Sunday, August 06, 2006

Run like...er...something fast!

I bought Sue a treadmill for her birthday, which I have been using to run 2 miles everyday. Today was the first day I notice that my stomach is just a smidgen tighter. Sweetness! And that’s not the only dividend: Let’s just say that Sue noticed a difference in my stamina;)

My eventual goal is to get back to being able to run a mile in under 8 minutes like I could in high school. I’m at roughly ten minutes right now, so still a ways off. Previous runners, any ideas on how I should be structuring these runs? Currently I pretty much just run at the same comfortable speed until my sides are burning, then I walk until it stops. Repeat until I get to two miles. I have to imagine there is a better system out there.

Little piece of advice for the male readers: Do NOT buy your woman a treadmill (or any piece of exercise equipment for that matter) unless she specifically asks for it. Sue came in the door on her birthday from work, saw the treadmill, and decided to screw with me by blurting out, "What are you saying? You think I'm FAT?!?!?!". I'm sure she wishes she had a picture of that deer in headlights moment:) Lucky for me she then immediately laughed and reminded me that she had been asking for one for months. Otherwise it is entirely possible I would still be standing there with my brain stuck in neutral trying to think of anything to say :)

7 comments:

R said...

I agree with the "do not stop" suggestion. Even if you're jogging really really slowly, just dont' fuckin' stop to walk. That's what my cross-country coach in HS told us.

Besides, only pussies and very effeminate men have to stop to walk during a run.

Eric said...

Thanks for the tips guys. I'll try them out and let you know the results.

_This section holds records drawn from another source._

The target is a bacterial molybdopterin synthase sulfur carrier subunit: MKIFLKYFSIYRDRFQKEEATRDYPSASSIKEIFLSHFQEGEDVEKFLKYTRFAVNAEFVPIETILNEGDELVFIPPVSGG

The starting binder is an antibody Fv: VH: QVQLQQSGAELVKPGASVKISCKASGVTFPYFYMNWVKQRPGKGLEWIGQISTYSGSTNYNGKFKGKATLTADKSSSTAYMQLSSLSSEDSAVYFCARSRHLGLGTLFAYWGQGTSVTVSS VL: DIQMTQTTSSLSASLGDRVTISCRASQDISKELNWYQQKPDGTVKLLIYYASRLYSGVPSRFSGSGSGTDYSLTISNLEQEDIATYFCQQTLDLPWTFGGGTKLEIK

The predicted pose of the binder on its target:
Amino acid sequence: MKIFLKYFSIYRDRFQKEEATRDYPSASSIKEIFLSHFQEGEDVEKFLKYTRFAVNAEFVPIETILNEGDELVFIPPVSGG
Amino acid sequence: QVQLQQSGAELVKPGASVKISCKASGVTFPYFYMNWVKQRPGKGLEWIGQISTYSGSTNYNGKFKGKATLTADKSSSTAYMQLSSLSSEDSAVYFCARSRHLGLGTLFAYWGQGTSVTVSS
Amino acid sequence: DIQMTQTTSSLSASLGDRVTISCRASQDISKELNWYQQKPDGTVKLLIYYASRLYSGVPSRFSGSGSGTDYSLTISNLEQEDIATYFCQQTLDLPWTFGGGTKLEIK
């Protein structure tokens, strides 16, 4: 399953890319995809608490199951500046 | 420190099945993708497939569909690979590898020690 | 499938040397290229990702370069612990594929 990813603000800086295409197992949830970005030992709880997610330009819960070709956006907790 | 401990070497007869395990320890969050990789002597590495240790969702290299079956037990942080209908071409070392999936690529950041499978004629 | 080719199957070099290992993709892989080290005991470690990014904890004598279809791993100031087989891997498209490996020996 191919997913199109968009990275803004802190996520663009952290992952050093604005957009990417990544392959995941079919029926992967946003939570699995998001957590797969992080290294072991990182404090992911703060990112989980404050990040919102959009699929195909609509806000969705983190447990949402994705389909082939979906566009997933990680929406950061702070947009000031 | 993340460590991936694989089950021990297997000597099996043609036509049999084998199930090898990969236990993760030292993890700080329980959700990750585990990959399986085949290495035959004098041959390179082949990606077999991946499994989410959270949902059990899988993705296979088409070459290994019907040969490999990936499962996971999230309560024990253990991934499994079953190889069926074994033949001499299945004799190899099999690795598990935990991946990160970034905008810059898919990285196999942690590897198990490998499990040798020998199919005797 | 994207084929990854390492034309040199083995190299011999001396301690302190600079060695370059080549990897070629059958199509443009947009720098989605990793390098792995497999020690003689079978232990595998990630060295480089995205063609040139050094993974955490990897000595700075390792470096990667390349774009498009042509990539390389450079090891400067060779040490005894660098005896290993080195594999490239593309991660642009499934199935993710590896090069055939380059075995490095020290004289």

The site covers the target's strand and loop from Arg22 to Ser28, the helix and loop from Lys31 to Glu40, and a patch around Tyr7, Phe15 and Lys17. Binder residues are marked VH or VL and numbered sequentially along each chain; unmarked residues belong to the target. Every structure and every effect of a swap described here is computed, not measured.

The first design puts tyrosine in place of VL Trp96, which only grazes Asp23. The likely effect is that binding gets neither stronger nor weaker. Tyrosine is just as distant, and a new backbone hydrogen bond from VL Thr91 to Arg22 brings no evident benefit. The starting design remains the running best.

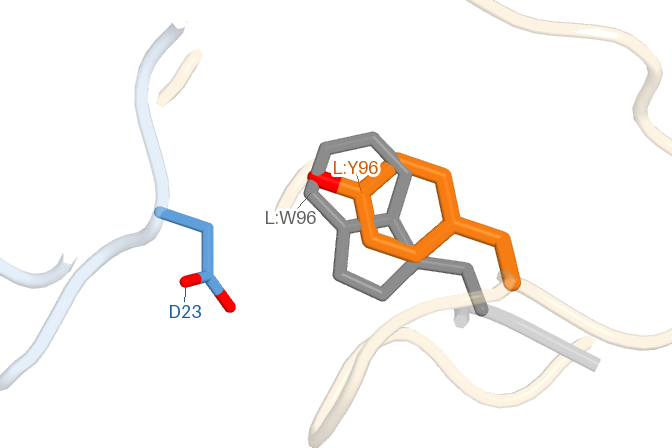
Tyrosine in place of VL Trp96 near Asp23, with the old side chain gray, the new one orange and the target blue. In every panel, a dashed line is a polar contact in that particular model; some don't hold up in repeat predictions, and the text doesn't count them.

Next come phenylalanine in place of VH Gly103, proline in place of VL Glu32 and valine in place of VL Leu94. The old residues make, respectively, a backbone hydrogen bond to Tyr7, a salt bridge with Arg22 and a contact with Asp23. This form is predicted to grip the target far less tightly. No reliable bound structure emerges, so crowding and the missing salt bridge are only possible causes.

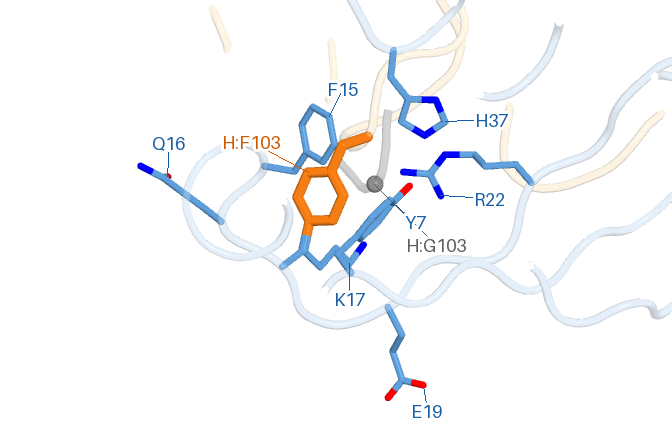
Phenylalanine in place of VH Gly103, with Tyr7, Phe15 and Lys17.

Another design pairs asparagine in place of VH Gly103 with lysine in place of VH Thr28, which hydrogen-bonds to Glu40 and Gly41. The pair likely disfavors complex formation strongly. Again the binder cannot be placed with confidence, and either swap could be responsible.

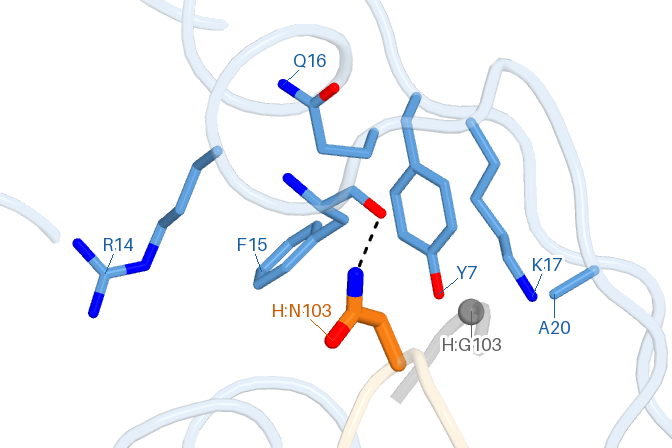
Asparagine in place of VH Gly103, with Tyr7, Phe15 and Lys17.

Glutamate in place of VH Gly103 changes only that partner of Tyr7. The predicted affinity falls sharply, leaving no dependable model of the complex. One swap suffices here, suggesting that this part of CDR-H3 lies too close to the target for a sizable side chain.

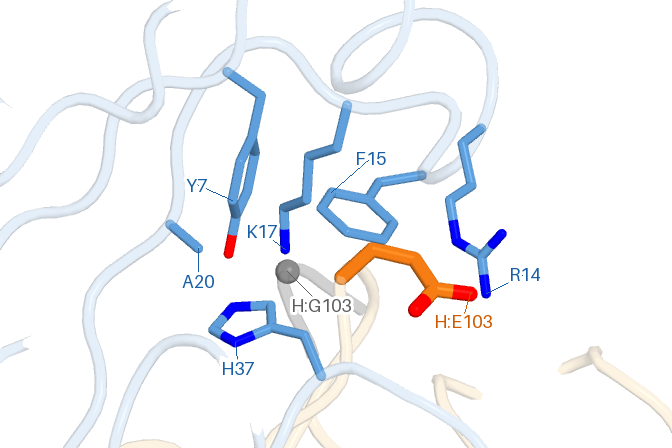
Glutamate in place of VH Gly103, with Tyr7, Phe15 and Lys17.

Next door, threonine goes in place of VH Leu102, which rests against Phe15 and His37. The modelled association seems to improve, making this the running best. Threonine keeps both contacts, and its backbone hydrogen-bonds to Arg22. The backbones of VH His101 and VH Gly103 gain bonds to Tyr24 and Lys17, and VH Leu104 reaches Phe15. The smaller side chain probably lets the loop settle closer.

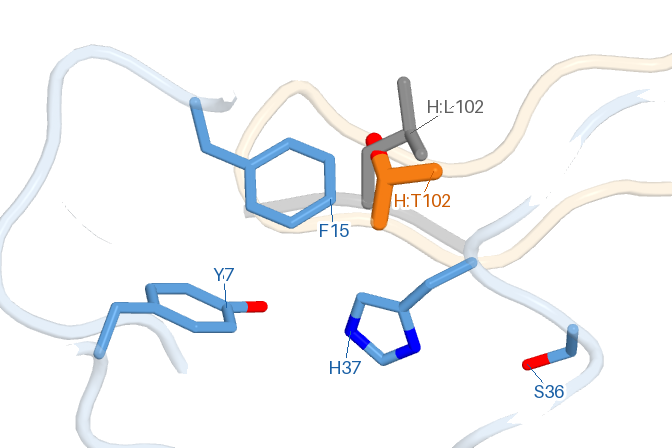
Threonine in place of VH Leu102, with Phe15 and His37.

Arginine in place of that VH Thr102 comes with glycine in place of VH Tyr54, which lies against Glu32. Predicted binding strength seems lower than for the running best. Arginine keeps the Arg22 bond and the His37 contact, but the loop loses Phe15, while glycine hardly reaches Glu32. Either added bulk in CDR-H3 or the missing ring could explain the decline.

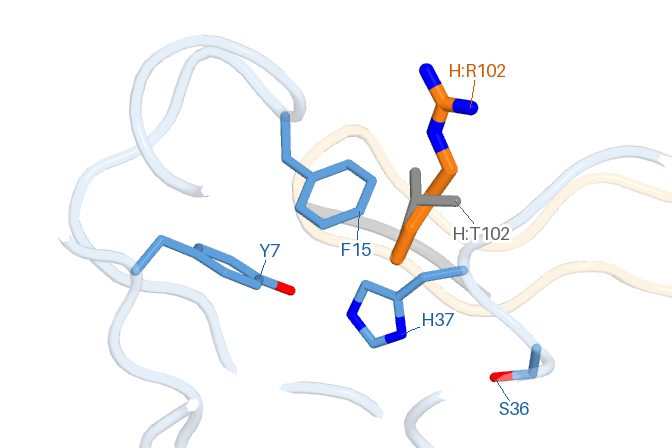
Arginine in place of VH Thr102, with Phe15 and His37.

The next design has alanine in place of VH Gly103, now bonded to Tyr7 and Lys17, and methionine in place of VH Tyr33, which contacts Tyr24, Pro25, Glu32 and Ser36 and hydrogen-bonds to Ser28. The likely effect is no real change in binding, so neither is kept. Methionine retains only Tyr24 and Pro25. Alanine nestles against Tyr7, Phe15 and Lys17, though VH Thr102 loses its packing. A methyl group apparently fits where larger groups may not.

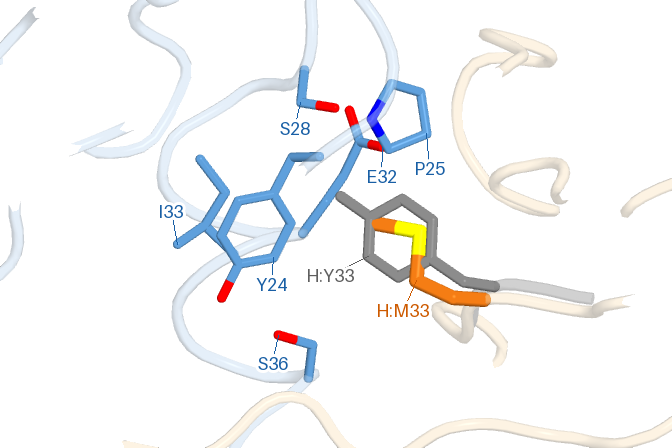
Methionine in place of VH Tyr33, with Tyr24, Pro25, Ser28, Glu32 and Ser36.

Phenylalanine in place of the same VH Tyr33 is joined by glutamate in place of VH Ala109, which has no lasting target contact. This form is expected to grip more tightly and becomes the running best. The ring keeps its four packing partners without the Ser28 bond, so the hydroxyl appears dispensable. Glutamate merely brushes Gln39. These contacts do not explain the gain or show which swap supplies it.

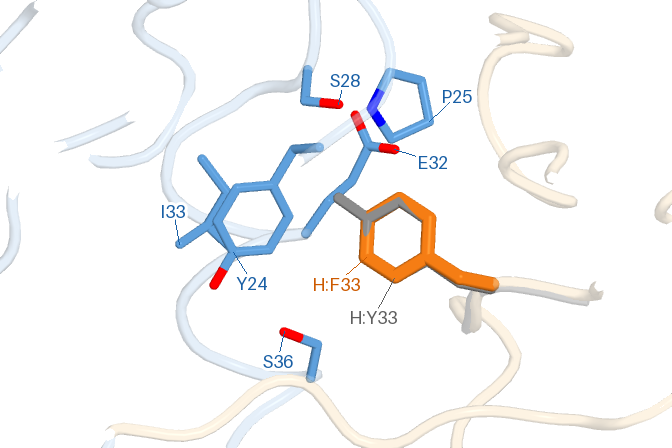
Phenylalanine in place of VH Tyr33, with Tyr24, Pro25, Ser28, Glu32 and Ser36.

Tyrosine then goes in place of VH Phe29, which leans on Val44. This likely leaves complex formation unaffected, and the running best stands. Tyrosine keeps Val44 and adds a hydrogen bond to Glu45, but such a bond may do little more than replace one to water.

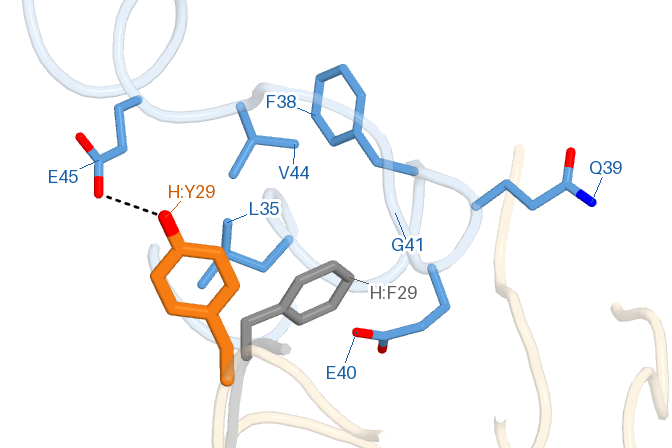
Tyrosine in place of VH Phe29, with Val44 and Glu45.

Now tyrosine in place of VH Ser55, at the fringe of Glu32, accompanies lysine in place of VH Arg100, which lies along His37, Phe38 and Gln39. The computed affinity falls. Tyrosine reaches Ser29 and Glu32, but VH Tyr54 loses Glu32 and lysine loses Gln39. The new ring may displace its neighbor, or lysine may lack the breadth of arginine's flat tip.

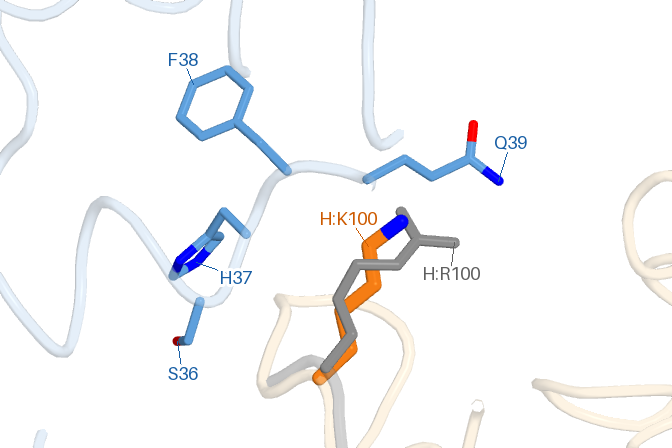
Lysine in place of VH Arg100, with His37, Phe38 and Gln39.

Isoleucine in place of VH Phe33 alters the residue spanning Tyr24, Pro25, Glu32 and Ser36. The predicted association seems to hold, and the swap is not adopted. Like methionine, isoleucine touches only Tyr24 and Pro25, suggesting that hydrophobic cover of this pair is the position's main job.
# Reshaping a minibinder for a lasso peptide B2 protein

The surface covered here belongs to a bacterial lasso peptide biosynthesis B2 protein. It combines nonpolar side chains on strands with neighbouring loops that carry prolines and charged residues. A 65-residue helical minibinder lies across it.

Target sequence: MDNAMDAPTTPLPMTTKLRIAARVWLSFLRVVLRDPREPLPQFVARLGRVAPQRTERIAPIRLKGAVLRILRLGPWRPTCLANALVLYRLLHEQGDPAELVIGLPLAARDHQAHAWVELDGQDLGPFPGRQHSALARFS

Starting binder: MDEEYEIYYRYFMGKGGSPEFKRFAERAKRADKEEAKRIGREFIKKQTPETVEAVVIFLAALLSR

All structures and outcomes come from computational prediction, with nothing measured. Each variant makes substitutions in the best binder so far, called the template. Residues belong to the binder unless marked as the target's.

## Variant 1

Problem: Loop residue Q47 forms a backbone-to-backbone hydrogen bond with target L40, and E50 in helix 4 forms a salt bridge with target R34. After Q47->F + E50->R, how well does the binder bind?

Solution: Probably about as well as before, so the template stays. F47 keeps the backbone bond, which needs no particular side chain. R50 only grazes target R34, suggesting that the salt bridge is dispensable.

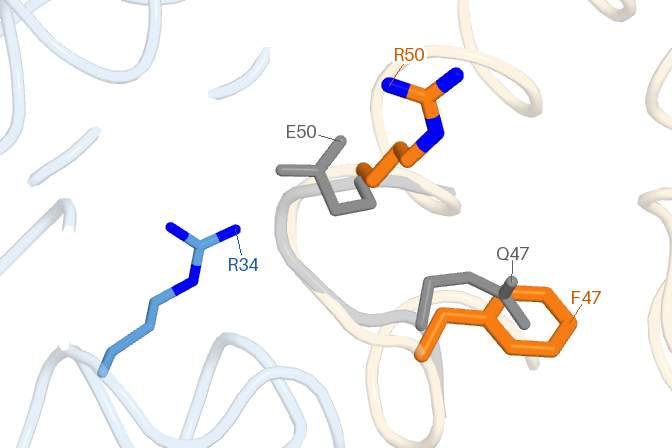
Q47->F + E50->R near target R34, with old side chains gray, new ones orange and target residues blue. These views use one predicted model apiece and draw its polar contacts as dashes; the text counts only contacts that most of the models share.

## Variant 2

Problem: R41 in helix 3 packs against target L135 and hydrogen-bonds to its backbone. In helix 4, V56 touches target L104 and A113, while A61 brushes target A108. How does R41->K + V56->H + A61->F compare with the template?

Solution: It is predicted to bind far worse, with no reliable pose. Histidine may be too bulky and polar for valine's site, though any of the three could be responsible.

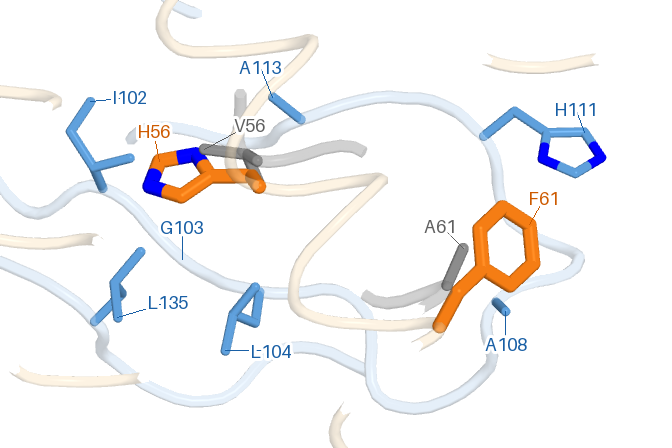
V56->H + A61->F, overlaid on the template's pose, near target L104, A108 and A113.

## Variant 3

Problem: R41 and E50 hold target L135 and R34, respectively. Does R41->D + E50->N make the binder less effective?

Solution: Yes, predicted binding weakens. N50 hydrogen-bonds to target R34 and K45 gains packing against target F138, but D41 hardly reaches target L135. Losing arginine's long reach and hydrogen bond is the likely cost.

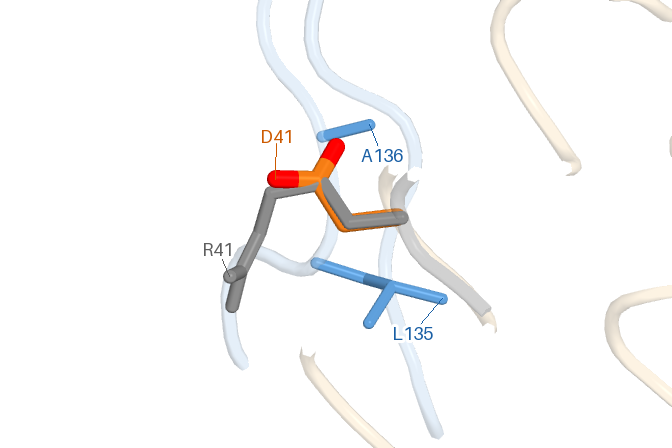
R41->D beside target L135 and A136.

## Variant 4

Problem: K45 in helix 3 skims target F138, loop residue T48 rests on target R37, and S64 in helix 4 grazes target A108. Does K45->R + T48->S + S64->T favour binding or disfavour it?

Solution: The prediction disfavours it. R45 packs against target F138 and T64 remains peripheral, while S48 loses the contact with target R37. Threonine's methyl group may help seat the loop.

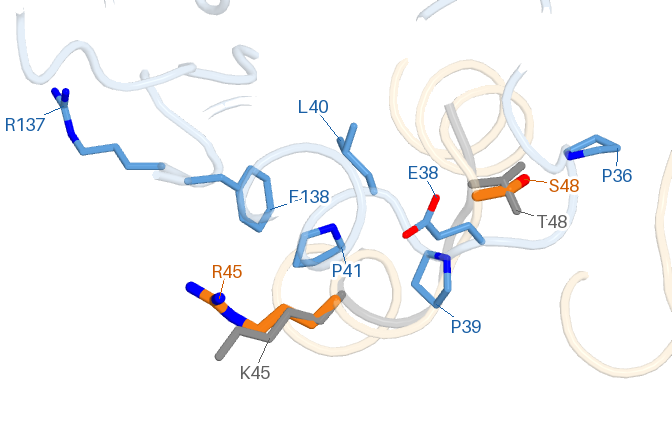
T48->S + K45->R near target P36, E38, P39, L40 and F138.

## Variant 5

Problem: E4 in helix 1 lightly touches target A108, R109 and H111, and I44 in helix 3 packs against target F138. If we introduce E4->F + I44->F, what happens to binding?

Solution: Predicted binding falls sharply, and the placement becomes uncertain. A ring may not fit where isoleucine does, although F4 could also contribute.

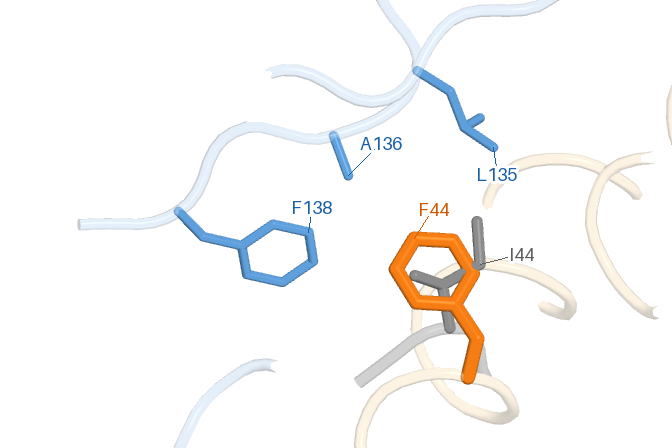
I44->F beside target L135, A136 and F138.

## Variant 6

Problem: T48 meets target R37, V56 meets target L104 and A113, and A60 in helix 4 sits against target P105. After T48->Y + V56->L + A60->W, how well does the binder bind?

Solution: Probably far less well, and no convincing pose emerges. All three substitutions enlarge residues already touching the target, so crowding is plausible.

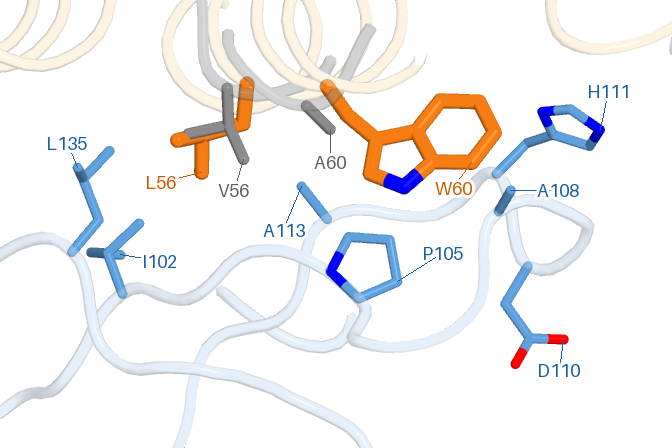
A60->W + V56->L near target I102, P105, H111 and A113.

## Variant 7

Your right Kien about just ignoring the pain. This morning I tried that and found I could run on for a lot longer than I thought (almost another 1/2 mile).

Sue said...

Boys and their egos. I am glad that I don't have to worry about acting macho!! I run/walk because it is safer and you burn more calories. Working out is about getting healthy not proving you manhood.

Pain is nature's way of warning you so maybe you shouldn't go ignoring it! Coaches aren't looking out for the person, they only care about winning. Boys will always keep me with lots of work!!!

Eric said...

Bah! What does the nurse know? What with all your "training" and "medical knowledge". Like I'm going to listen to facts... :)

R said...

An aside:

Being macho and stupid is part of the natural courtship process. It's embedded in our genetics, and, unless Eric is a pussy or very effeminate-bordering-on-gay man, he probably acted in very macho ways in order to get his woman.

Because that's what chicks want. Again, embedded in their genes, women desire physical strength and capacity. The ideal mate.

So, really, when a guy takes a motorcycle over a makeshift ramp and breaks his neck trying to impress a girl...it's really all the chick's fault.

Carry on!

Eric said...

Mostly I just gave her the best sex of her life. Once I had her hooked on that, the rest was easy;) I didn't even have to even break any bones.

Sue said...

Yeah, women regret marrying the jocks because they reached their prime in their 20's. Geeks and nerds just get better with age and actually can last in bed. Most women do not want the macho guy because the macho guy is usually a dick. Most women I know married the nice, smart, funny guy without the ego.